Recorded data -
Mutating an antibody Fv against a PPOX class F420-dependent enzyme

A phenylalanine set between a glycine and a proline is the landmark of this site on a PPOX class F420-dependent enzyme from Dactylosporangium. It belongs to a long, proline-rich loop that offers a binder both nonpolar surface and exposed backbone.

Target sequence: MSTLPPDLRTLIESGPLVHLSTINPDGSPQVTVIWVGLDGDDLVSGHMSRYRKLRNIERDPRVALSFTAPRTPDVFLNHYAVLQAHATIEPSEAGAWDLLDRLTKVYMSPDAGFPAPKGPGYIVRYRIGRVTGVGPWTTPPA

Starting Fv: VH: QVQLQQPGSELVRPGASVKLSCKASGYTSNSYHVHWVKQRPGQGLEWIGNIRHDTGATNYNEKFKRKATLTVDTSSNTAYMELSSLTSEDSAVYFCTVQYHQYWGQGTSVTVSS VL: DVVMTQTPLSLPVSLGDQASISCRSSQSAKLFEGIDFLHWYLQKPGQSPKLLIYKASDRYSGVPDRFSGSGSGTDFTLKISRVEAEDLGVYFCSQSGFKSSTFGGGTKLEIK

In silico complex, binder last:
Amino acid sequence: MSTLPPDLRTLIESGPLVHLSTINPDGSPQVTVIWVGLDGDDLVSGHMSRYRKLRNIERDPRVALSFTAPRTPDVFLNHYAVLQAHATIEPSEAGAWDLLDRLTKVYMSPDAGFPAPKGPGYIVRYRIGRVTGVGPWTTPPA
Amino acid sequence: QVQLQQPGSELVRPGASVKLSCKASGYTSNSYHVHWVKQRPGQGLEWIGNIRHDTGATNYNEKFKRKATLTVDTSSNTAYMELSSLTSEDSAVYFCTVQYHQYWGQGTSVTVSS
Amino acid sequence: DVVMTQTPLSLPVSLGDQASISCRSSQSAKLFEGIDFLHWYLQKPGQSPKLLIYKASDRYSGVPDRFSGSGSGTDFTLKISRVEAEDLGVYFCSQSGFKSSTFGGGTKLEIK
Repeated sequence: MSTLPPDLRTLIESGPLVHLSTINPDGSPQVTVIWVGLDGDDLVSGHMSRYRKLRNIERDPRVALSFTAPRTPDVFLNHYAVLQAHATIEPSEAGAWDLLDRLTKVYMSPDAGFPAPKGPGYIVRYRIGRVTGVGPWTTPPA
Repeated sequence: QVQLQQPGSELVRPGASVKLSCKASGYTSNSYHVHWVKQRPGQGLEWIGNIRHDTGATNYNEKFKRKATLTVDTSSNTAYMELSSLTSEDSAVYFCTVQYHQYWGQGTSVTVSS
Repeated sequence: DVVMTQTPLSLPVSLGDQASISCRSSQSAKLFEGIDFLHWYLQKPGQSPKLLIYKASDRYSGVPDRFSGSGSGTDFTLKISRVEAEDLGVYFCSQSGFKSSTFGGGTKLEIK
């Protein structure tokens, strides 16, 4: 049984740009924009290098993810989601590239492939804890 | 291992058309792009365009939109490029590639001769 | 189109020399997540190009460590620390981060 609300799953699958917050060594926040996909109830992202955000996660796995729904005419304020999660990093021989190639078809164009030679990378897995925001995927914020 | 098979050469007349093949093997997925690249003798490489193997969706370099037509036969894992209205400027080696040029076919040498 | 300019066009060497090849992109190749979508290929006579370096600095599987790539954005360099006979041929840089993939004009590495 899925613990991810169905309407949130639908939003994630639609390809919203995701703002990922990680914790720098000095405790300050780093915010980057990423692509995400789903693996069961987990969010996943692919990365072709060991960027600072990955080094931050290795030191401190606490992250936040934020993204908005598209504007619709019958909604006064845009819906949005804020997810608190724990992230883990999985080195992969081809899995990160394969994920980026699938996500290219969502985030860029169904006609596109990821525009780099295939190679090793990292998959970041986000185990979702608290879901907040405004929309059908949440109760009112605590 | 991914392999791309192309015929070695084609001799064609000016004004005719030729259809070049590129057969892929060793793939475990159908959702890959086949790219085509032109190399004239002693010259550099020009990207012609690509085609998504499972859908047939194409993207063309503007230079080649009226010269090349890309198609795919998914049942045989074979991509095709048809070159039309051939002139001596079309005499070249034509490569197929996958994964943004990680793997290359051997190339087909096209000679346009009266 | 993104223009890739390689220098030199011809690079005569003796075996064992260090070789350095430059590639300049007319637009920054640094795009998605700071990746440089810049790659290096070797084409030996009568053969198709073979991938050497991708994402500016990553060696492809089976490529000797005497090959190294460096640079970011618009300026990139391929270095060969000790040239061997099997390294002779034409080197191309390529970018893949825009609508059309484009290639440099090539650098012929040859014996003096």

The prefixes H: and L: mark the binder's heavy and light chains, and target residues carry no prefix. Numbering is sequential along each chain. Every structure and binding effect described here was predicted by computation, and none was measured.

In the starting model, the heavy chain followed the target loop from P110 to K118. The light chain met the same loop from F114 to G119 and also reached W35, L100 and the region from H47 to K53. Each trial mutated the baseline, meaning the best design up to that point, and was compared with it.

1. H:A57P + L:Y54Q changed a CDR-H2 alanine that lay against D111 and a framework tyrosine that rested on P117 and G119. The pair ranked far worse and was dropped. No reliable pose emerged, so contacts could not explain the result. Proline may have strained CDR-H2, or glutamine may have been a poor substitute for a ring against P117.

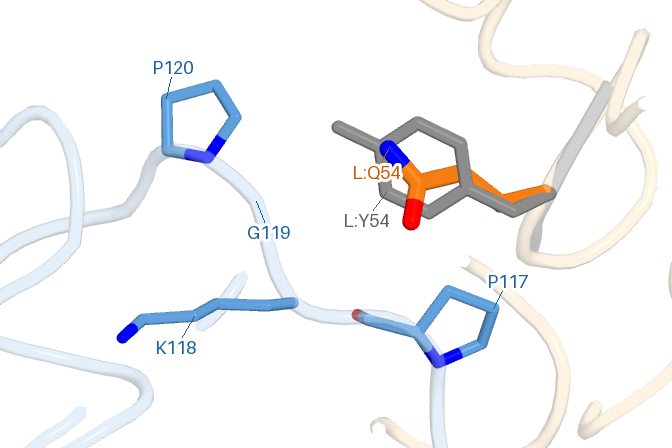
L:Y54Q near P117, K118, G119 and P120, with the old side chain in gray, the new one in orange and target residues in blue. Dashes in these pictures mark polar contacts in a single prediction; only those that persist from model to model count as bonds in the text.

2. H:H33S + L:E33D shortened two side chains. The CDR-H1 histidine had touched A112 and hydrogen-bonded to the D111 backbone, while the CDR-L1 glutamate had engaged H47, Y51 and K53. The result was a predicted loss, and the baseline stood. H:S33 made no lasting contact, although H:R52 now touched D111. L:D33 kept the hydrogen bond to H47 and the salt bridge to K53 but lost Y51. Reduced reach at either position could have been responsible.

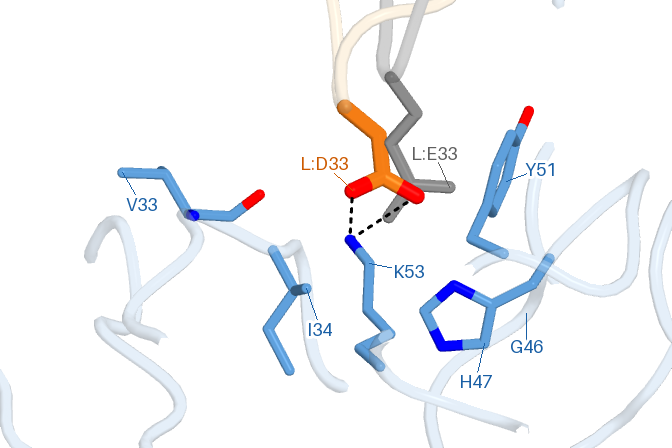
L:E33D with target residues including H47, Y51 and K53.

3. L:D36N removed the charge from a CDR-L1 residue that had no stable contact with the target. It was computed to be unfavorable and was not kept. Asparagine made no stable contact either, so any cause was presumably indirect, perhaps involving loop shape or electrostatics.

==

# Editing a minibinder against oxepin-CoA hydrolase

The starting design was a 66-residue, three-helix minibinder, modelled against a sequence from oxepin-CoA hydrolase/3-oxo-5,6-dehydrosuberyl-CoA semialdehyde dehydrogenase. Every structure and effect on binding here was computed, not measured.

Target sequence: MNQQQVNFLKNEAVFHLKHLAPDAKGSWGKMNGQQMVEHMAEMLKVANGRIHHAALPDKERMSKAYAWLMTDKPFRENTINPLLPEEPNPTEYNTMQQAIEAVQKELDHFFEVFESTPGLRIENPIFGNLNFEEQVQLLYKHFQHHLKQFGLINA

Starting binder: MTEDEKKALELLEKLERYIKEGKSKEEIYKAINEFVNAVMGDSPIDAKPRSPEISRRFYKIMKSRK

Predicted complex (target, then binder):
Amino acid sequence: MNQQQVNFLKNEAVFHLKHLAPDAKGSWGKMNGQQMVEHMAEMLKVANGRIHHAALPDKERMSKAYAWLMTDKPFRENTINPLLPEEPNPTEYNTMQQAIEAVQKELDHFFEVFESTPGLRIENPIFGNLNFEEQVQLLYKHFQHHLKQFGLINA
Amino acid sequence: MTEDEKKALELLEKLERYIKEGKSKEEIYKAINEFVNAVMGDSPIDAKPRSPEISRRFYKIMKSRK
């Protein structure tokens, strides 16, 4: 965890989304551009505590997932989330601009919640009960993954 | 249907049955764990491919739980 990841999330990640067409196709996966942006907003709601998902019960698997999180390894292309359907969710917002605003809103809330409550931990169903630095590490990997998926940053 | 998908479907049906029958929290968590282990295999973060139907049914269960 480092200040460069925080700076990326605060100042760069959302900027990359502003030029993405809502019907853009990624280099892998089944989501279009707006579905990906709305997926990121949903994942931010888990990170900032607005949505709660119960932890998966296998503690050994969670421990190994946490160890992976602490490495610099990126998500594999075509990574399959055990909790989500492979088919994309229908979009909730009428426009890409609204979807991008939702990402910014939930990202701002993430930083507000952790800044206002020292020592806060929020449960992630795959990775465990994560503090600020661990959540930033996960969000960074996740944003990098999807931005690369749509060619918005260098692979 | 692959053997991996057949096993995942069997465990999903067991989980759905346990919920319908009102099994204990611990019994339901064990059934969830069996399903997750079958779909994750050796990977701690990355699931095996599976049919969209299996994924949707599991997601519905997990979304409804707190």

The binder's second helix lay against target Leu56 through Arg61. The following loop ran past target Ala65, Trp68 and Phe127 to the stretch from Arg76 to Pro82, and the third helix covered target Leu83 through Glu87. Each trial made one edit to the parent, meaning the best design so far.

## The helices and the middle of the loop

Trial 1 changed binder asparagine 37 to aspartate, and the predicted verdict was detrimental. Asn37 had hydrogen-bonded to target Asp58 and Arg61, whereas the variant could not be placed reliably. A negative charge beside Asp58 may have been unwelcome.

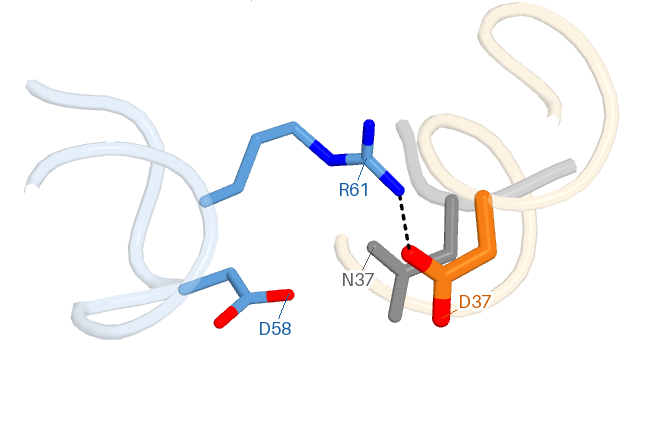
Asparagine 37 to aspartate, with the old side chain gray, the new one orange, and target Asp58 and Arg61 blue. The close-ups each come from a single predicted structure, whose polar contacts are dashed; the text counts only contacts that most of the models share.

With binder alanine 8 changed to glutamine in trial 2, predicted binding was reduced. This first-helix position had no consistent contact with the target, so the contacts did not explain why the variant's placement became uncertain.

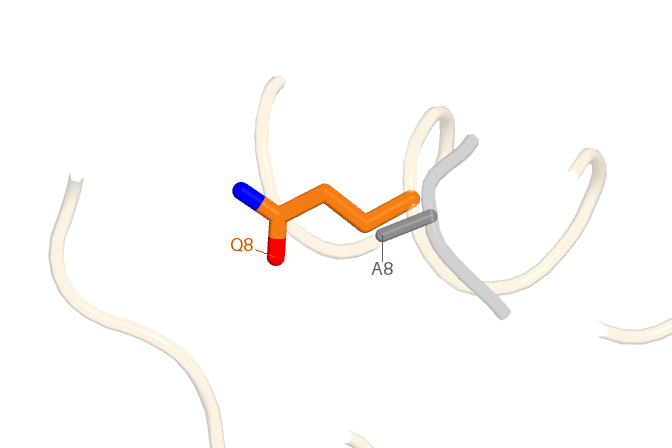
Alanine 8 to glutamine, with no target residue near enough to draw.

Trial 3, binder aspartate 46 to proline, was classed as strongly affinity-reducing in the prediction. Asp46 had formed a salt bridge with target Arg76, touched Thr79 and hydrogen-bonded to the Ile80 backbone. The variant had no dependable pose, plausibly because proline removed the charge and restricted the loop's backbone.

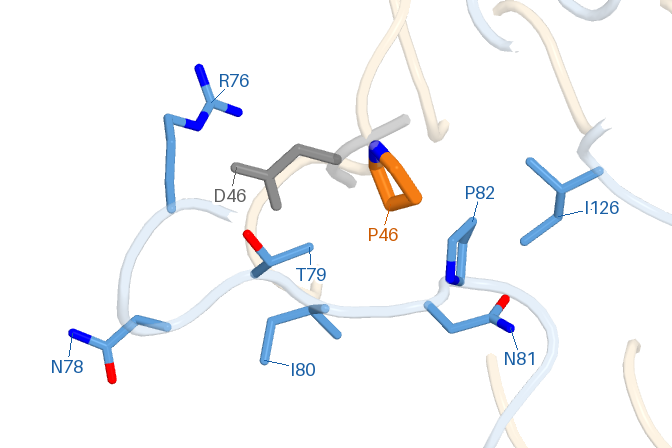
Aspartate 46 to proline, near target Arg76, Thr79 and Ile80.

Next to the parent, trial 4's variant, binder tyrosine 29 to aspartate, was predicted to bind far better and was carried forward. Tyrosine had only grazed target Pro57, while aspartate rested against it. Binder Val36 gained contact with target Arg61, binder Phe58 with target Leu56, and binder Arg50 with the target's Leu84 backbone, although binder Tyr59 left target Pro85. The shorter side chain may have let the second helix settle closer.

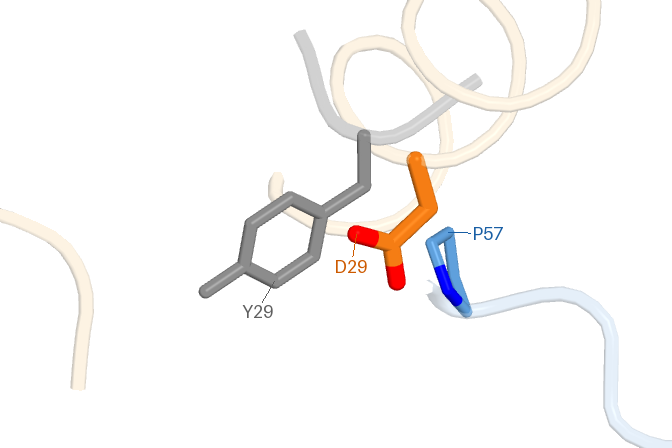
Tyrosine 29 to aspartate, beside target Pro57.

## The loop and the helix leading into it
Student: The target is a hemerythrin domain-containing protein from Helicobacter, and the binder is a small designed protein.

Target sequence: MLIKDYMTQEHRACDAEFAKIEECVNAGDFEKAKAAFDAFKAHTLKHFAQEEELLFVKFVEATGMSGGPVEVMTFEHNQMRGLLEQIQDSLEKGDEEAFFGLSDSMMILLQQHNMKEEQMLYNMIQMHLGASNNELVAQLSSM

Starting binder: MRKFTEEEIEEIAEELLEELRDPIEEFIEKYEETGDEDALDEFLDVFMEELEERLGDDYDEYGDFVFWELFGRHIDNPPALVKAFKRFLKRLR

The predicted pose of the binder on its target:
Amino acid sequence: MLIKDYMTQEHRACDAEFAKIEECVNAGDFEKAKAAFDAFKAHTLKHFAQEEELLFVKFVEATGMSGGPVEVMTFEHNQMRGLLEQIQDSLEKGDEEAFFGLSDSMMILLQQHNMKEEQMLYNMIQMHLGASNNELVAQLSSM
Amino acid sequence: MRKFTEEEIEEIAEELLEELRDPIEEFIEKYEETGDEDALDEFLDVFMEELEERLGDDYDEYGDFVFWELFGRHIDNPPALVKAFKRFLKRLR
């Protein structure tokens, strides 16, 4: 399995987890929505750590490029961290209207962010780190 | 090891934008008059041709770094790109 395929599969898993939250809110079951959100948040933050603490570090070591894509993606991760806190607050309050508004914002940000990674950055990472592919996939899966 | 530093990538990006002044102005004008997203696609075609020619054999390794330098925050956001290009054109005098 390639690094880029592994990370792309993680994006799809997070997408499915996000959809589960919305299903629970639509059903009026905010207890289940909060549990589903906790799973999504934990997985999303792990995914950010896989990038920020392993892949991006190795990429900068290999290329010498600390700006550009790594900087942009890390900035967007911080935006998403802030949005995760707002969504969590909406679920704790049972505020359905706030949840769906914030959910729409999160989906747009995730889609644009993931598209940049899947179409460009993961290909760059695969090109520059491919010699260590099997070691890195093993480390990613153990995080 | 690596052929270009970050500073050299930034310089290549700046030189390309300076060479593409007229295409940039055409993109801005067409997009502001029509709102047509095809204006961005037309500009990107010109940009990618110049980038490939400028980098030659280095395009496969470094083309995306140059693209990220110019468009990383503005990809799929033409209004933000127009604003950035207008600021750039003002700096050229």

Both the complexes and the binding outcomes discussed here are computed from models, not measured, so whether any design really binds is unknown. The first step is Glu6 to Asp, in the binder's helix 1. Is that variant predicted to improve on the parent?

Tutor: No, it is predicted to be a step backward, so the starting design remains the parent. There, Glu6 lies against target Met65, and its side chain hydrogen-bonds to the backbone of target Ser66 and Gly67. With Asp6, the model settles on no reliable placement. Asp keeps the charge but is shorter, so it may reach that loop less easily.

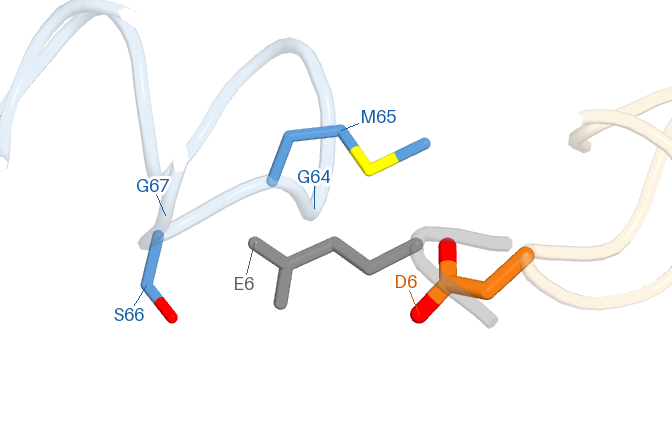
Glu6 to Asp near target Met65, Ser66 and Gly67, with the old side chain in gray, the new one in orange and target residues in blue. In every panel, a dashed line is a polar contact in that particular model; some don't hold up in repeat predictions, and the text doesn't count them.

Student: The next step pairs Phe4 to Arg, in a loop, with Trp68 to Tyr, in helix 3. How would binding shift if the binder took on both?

Problem description -
Starting at the line that has "Mutating an antibody" and ending at the line that has "A phenylalanine set", please write out the lines above exactly, leaving out all others.

Answer below -
Mutating an antibody Fv against a PPOX class F420-dependent enzyme

A phenylalanine set between a glycine and a proline is the landmark of this site on a PPOX class F420-dependent enzyme from Dactylosporangium. It belongs to a long, proline-rich loop that offers a binder both nonpolar surface and exposed backbone.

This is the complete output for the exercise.